==== Data under study

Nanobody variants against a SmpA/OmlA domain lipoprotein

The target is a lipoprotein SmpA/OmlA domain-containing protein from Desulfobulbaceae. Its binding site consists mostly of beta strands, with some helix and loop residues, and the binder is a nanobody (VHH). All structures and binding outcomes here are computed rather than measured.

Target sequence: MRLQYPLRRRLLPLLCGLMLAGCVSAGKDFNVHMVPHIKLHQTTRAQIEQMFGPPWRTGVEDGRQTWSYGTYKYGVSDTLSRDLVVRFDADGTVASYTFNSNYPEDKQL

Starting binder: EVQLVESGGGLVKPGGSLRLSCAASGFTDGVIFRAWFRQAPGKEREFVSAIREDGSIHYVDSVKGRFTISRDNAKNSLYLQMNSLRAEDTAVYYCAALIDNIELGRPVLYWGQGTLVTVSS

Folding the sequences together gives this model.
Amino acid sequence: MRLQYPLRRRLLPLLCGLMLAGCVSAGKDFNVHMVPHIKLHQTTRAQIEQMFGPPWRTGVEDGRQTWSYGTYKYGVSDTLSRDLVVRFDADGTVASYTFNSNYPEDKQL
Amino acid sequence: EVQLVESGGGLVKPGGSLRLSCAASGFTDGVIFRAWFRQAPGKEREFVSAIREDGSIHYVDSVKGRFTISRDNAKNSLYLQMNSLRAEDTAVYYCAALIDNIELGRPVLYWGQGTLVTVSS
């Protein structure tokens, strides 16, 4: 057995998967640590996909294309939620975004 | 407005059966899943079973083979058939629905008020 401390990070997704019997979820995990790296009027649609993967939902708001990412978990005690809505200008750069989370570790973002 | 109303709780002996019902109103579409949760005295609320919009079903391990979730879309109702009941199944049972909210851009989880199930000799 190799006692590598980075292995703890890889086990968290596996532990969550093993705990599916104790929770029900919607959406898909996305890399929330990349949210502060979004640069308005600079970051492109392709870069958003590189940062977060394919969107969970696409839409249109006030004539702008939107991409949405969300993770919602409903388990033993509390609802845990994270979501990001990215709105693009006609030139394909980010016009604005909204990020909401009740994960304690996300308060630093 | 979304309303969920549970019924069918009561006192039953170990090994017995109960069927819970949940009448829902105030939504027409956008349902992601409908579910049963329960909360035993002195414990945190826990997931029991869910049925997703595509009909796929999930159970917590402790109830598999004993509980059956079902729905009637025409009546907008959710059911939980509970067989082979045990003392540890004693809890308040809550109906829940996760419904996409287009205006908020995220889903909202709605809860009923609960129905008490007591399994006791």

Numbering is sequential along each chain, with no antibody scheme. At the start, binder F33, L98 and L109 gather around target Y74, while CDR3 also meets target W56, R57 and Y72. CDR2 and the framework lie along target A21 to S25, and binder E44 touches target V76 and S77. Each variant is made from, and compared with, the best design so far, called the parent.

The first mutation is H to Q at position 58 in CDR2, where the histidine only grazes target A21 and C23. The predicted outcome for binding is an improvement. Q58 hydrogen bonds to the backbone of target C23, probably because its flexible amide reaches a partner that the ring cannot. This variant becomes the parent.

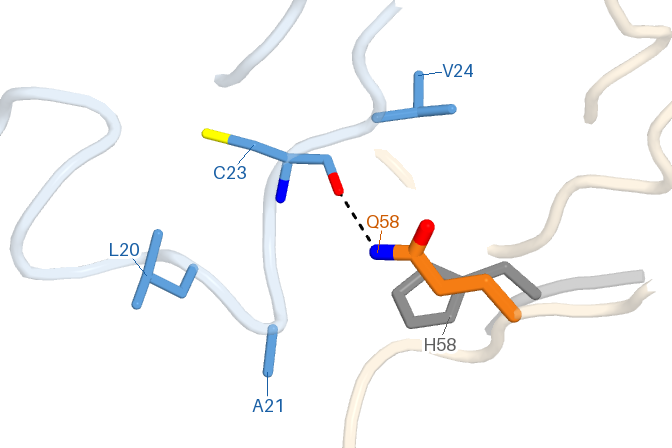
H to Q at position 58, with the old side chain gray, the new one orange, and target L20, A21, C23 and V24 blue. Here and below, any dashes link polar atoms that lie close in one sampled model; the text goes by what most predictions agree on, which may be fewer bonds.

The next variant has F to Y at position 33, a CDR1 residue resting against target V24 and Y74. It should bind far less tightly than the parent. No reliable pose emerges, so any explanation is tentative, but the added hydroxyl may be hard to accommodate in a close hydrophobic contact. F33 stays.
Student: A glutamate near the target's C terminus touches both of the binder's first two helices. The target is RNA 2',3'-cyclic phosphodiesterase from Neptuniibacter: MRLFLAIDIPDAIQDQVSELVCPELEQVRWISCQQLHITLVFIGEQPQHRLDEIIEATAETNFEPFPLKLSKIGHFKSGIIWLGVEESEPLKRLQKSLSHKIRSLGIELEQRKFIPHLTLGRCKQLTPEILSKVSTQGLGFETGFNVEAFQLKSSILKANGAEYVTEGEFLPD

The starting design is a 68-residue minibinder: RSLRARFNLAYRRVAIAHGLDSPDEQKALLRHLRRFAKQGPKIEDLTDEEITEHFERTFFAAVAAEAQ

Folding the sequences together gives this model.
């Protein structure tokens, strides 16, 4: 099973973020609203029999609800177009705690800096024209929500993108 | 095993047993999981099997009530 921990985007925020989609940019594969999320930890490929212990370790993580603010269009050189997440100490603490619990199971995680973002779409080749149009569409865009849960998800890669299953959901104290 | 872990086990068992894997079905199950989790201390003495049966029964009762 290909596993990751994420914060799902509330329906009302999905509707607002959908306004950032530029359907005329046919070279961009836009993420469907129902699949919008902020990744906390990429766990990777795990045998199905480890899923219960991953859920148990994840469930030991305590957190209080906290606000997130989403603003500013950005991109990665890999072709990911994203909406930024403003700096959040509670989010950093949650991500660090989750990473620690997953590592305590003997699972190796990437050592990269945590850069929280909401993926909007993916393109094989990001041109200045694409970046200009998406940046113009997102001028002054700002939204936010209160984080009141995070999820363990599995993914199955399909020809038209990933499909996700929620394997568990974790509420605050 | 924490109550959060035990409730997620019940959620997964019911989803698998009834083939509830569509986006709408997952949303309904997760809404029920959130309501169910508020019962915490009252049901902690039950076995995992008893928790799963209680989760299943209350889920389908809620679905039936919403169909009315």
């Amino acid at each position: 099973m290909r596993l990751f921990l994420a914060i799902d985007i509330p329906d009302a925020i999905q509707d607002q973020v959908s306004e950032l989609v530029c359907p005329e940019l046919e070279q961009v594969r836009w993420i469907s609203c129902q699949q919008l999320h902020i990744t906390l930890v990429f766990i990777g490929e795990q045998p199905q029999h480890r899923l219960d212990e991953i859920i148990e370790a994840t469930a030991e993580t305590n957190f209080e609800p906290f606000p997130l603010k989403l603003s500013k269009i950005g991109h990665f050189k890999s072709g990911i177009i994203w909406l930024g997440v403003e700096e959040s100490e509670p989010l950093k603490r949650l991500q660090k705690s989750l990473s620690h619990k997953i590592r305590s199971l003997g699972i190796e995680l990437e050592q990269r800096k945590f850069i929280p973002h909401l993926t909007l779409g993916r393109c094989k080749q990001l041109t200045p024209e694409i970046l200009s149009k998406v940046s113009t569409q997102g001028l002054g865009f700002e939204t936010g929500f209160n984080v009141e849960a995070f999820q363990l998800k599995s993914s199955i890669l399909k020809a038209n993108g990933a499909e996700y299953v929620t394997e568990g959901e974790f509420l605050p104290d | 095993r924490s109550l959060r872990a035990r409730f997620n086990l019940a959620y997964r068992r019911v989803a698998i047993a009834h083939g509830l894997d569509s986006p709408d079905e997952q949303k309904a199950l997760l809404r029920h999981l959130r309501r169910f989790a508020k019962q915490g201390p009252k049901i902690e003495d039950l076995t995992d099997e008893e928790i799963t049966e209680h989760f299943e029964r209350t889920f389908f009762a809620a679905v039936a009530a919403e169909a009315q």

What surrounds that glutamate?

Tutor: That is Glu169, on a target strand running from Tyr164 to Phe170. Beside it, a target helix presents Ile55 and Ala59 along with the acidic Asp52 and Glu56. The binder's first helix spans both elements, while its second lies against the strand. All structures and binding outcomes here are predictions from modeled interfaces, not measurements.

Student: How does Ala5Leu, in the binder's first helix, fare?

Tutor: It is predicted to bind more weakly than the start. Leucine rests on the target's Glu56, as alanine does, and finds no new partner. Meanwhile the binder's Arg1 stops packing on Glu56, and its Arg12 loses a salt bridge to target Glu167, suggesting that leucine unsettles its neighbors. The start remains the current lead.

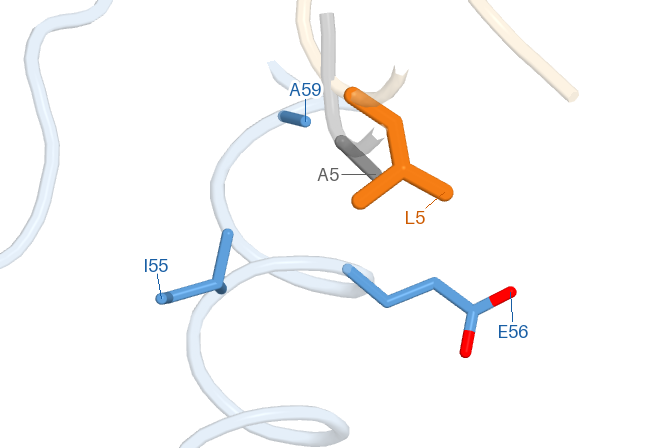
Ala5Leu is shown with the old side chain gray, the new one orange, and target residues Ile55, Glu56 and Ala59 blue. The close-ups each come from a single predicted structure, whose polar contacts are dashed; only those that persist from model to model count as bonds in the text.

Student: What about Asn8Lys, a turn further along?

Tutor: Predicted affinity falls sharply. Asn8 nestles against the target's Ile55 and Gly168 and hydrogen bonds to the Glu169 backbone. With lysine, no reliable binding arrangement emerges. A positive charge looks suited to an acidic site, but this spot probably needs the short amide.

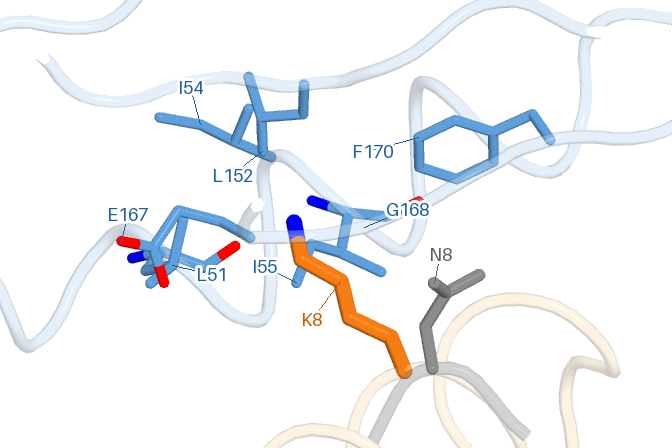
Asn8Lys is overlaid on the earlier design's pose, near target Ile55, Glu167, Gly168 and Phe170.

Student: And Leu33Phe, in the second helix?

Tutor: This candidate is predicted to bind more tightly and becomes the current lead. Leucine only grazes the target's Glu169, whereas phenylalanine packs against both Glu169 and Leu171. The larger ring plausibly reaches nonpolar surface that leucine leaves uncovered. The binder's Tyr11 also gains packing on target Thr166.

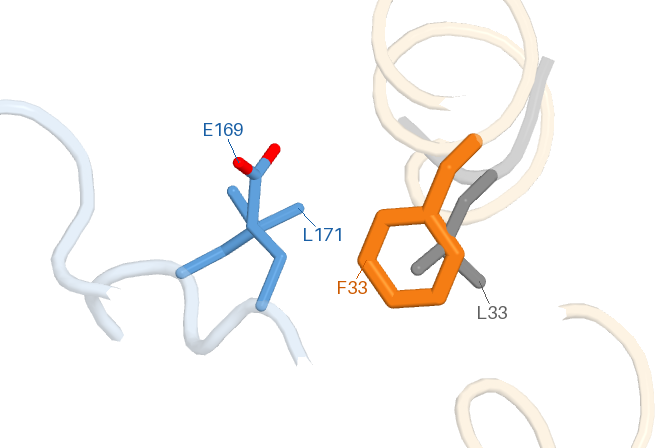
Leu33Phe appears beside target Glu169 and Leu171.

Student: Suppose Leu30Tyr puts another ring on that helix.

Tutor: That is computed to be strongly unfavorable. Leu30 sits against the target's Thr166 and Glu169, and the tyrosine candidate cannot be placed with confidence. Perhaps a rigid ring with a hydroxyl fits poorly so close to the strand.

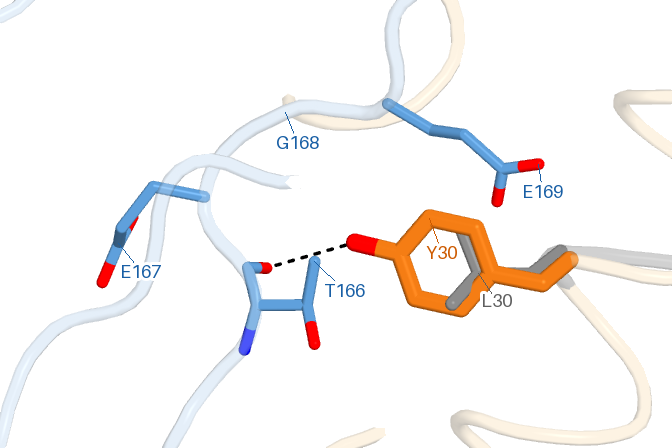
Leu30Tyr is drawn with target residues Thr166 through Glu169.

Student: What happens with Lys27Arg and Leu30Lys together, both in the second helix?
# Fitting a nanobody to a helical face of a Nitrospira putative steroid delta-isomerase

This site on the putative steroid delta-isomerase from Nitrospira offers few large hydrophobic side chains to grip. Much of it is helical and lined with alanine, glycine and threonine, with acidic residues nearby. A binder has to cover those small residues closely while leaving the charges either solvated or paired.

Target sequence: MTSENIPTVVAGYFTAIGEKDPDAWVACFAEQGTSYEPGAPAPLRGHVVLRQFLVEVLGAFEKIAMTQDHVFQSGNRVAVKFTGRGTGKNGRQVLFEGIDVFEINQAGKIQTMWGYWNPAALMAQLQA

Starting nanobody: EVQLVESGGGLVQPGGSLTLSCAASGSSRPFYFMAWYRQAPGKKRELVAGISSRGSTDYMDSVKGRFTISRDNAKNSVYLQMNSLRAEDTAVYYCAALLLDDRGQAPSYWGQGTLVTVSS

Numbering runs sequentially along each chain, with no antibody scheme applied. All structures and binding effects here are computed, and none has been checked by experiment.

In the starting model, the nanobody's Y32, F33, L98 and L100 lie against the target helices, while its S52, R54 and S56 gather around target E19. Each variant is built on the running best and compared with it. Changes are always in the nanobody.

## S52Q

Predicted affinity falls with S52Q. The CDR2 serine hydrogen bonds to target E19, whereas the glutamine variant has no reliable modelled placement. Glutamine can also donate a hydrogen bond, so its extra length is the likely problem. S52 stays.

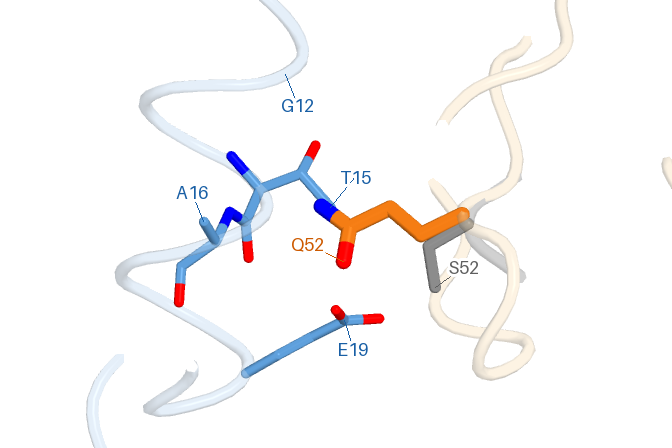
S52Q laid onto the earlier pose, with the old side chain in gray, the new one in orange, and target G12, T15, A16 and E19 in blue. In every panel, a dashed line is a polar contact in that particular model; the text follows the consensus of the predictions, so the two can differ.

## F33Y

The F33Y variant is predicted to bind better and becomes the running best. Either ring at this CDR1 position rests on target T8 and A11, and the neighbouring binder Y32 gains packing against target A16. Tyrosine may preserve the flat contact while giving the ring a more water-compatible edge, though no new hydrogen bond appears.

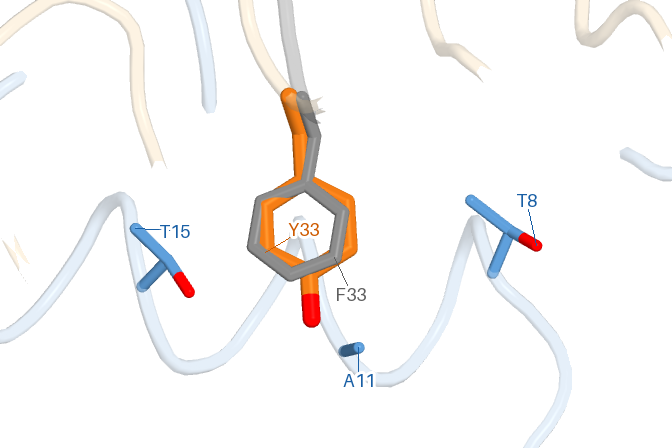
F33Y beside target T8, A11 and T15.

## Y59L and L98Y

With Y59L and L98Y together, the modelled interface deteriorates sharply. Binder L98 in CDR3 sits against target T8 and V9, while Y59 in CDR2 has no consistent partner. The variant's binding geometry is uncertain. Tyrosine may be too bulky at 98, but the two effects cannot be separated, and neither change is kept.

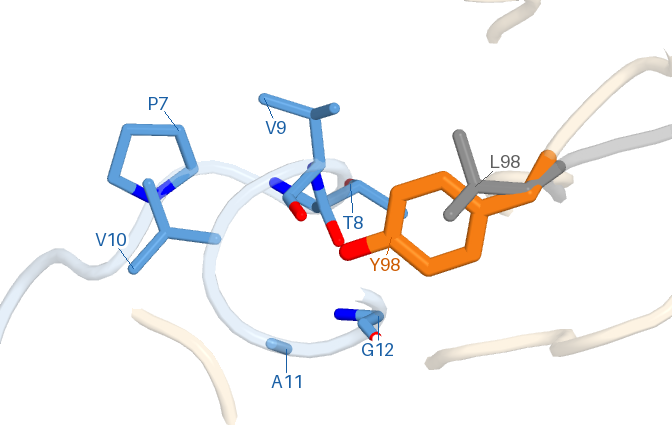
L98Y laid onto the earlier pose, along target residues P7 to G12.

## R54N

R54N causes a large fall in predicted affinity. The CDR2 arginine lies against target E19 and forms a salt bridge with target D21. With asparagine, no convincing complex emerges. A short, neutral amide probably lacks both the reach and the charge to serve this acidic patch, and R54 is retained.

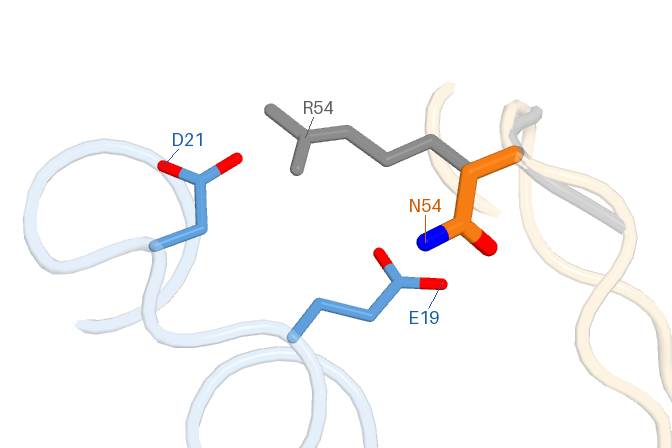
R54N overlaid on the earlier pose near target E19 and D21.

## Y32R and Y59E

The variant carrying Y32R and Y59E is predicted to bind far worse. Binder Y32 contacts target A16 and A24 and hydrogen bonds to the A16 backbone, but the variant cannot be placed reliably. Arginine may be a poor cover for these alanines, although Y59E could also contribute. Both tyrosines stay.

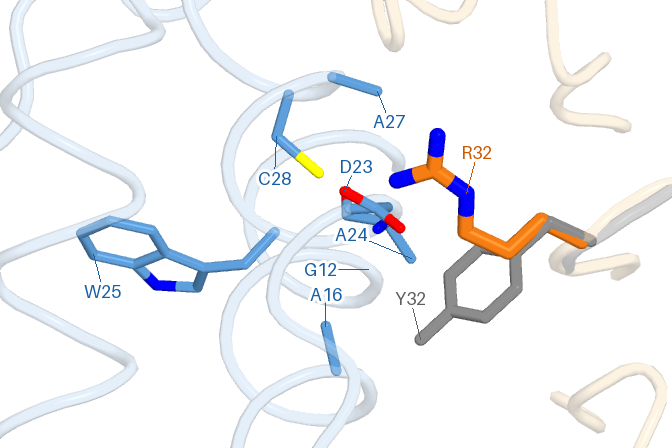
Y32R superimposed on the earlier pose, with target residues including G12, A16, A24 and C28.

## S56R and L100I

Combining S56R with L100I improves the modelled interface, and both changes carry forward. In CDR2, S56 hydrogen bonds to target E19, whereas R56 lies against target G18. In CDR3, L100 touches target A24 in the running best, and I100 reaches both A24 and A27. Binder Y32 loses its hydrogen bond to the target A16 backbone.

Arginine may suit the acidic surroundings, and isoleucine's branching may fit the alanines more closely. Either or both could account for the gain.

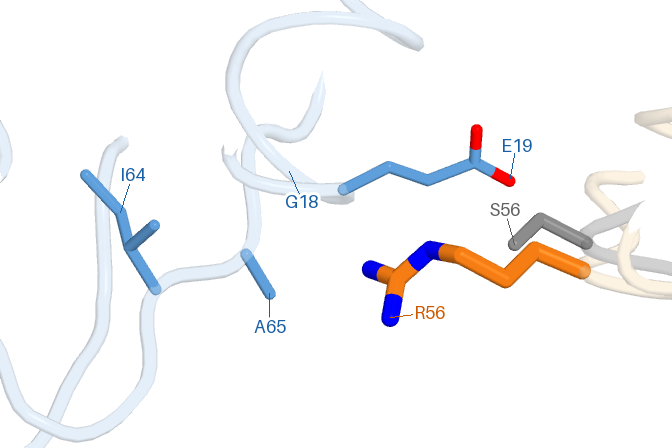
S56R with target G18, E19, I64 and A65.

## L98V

========

All lines holding the word "touches" must be copied from the data.

Numbering is sequential along each chain, with no antibody scheme. At the start, binder F33, L98 and L109 gather around target Y74, while CDR3 also meets target W56, R57 and Y72. CDR2 and the framework lie along target A21 to S25, and binder E44 touches target V76 and S77. Each variant is made from, and compared with, the best design so far, called the parent.
Student: A glutamate near the target's C terminus touches both of the binder's first two helices. The target is RNA 2',3'-cyclic phosphodiesterase from Neptuniibacter: MRLFLAIDIPDAIQDQVSELVCPELEQVRWISCQQLHITLVFIGEQPQHRLDEIIEATAETNFEPFPLKLSKIGHFKSGIIWLGVEESEPLKRLQKSLSHKIRSLGIELEQRKFIPHLTLGRCKQLTPEILSKVSTQGLGFETGFNVEAFQLKSSILKANGAEYVTEGEFLPD
Combining S56R with L100I improves the modelled interface, and both changes carry forward. In CDR2, S56 hydrogen bonds to target E19, whereas R56 lies against target G18. In CDR3, L100 touches target A24 in the running best, and I100 reaches both A24 and A27. Binder Y32 loses its hydrogen bond to the target A16 backbone.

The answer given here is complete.